End: 03 Sep 2017
Location: The National Gallery of Singapore
Address: 1 St. Andrew's Rd, Singapore 178957
The National Gallery of Singapore is set to hold a retrospective exhibition of Yayo Kusama from 10 June to 3 September this year.
'Yayoi Kusama: Life Is The Heart Of A Rainbow' as the museum proclaimed, will be "the first major museum exhibition of her work in Southeast Asia" and will feature the iconic Japanese artist's 120 paintings, sculptures, videos and installations from the 1950s to the present.
Visitors can expect to also see new artwork as well as some of the lesser-seen pieces by Kusama.
"Her personal experiences - from growing up in Japan during World War II, to her success as an Asian female artist in New York and Europe in the 1960s and involvement in social movements of the late 1960s and 1970s - and the resulting art has amazed and inspired millions around the world," explained the National Gallery on its Facebook page.

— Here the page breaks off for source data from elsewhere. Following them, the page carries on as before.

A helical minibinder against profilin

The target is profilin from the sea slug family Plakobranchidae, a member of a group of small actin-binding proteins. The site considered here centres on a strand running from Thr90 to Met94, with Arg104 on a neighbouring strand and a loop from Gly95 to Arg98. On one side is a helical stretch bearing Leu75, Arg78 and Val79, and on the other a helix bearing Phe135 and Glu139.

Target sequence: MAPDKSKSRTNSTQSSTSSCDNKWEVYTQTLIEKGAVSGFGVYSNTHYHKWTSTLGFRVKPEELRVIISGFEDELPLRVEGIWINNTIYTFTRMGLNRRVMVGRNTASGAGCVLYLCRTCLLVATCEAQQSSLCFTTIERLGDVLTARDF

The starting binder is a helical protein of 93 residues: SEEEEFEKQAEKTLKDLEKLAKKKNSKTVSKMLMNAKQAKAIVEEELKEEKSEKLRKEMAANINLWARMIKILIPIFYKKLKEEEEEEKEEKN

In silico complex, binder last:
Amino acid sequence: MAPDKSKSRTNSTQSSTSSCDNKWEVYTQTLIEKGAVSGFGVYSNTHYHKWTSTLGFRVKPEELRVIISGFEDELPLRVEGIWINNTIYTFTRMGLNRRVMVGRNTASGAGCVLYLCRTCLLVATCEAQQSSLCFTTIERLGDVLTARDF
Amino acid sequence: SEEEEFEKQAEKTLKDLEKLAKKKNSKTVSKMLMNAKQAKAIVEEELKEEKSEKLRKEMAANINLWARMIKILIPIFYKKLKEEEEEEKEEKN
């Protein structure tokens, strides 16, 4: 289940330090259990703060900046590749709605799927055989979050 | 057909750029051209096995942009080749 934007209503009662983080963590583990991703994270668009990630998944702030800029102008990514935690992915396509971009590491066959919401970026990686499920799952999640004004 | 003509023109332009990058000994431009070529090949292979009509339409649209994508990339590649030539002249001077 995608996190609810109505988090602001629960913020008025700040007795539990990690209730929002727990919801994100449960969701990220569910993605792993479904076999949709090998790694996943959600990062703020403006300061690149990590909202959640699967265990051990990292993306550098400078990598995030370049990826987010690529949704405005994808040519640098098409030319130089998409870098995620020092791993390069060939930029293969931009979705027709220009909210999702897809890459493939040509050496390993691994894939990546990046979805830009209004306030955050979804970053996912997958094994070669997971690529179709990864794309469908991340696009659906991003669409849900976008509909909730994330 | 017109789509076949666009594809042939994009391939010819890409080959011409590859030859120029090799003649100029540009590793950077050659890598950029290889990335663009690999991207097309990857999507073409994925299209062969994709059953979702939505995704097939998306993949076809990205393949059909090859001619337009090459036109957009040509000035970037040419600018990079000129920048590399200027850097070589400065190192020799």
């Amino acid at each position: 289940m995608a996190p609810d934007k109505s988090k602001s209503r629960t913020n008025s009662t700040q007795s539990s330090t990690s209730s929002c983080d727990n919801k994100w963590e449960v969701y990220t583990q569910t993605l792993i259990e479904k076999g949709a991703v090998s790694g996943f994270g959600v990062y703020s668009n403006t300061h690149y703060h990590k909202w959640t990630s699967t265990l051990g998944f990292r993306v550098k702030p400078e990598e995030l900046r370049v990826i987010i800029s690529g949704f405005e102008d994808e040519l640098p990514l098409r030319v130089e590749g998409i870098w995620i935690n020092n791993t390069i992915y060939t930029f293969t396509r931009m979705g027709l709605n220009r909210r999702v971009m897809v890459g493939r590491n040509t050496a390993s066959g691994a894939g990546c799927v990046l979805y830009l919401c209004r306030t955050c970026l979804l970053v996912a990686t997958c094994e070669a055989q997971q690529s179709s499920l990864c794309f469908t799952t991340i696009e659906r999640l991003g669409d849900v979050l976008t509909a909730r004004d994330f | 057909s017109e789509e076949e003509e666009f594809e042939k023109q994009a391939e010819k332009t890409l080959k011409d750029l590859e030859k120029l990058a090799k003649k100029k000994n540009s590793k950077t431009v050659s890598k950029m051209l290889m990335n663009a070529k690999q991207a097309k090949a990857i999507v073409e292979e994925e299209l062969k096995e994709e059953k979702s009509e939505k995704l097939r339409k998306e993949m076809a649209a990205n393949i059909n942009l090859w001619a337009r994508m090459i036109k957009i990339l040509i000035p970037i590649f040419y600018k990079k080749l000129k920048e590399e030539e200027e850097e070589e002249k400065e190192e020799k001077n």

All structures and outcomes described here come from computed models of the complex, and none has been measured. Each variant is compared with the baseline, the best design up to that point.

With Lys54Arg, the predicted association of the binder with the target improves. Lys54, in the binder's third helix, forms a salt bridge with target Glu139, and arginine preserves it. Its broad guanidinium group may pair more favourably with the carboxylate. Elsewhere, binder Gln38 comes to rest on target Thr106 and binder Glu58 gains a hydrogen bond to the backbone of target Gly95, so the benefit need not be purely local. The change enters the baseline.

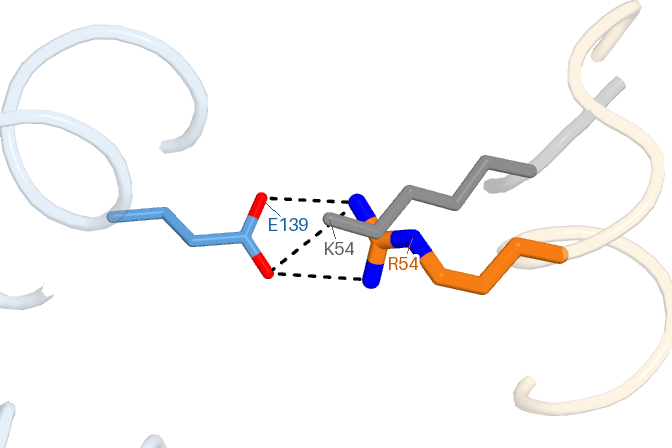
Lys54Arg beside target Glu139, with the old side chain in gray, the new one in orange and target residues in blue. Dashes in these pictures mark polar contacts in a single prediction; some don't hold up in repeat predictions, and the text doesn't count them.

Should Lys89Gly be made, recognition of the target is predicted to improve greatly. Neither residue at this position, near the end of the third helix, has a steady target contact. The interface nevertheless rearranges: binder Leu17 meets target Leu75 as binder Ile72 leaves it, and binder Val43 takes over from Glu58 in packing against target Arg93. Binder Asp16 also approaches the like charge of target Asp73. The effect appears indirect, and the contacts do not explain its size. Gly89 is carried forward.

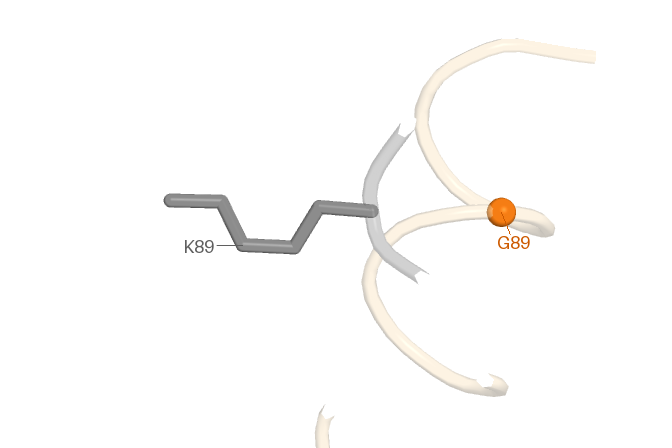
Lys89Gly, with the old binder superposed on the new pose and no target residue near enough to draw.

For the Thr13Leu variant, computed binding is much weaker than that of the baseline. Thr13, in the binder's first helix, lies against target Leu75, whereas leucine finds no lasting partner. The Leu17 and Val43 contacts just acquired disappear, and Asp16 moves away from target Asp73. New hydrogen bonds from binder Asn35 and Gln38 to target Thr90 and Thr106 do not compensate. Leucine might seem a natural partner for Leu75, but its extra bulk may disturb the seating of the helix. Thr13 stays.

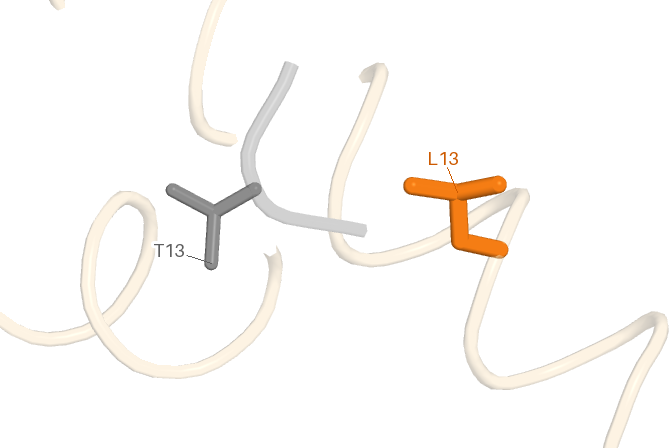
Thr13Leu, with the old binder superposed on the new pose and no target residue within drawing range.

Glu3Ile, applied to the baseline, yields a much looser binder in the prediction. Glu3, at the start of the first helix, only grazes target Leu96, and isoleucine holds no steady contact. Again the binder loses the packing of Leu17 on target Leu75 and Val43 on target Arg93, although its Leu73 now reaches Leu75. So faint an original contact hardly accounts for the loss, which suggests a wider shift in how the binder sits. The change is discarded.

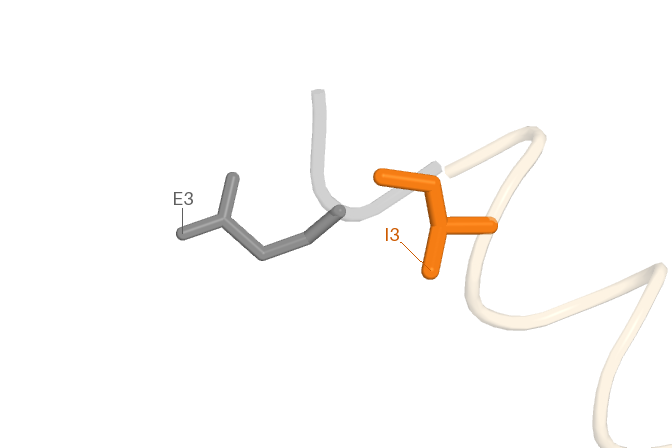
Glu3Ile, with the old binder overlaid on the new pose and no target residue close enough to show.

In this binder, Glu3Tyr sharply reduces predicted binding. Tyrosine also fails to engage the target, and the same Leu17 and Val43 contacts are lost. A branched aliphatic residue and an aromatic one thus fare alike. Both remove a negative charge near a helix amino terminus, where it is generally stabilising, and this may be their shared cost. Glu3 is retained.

The "Polka Dot Princess" was crowned the world's most popular artist in 2014, as ranked by museum attendance according to the annual global museum attendance survey by the Art Newspaper.
While Kusama has dropped out of the art world for much of her life — retiring voluntarily to a sanitarium — the Japanese dynamo has been the beating heart of the avant-garde art scene since her arrival in New York in 1957. During the 1960s, Ms. Kusama exhibited alongside and apparently influenced peers such as Andy Warhol, Claes Oldenburg, and George Segal, rising to fame in the pop art sphere thanks to her trademark polka dots, performance art and use of psychedelic colors.
While living in New York, Ms. Kusama performed and organized ticketed polka dot orgies, naked anti-tax happenings, anti-war protests and other staged productions, further expanding her star power.
Two ongoing exhibitions of the 87-year-old artist's works are currently taking place at Washington's Hirshhorn Museum and Sculpture Garden and Tokyo’s National Art Center.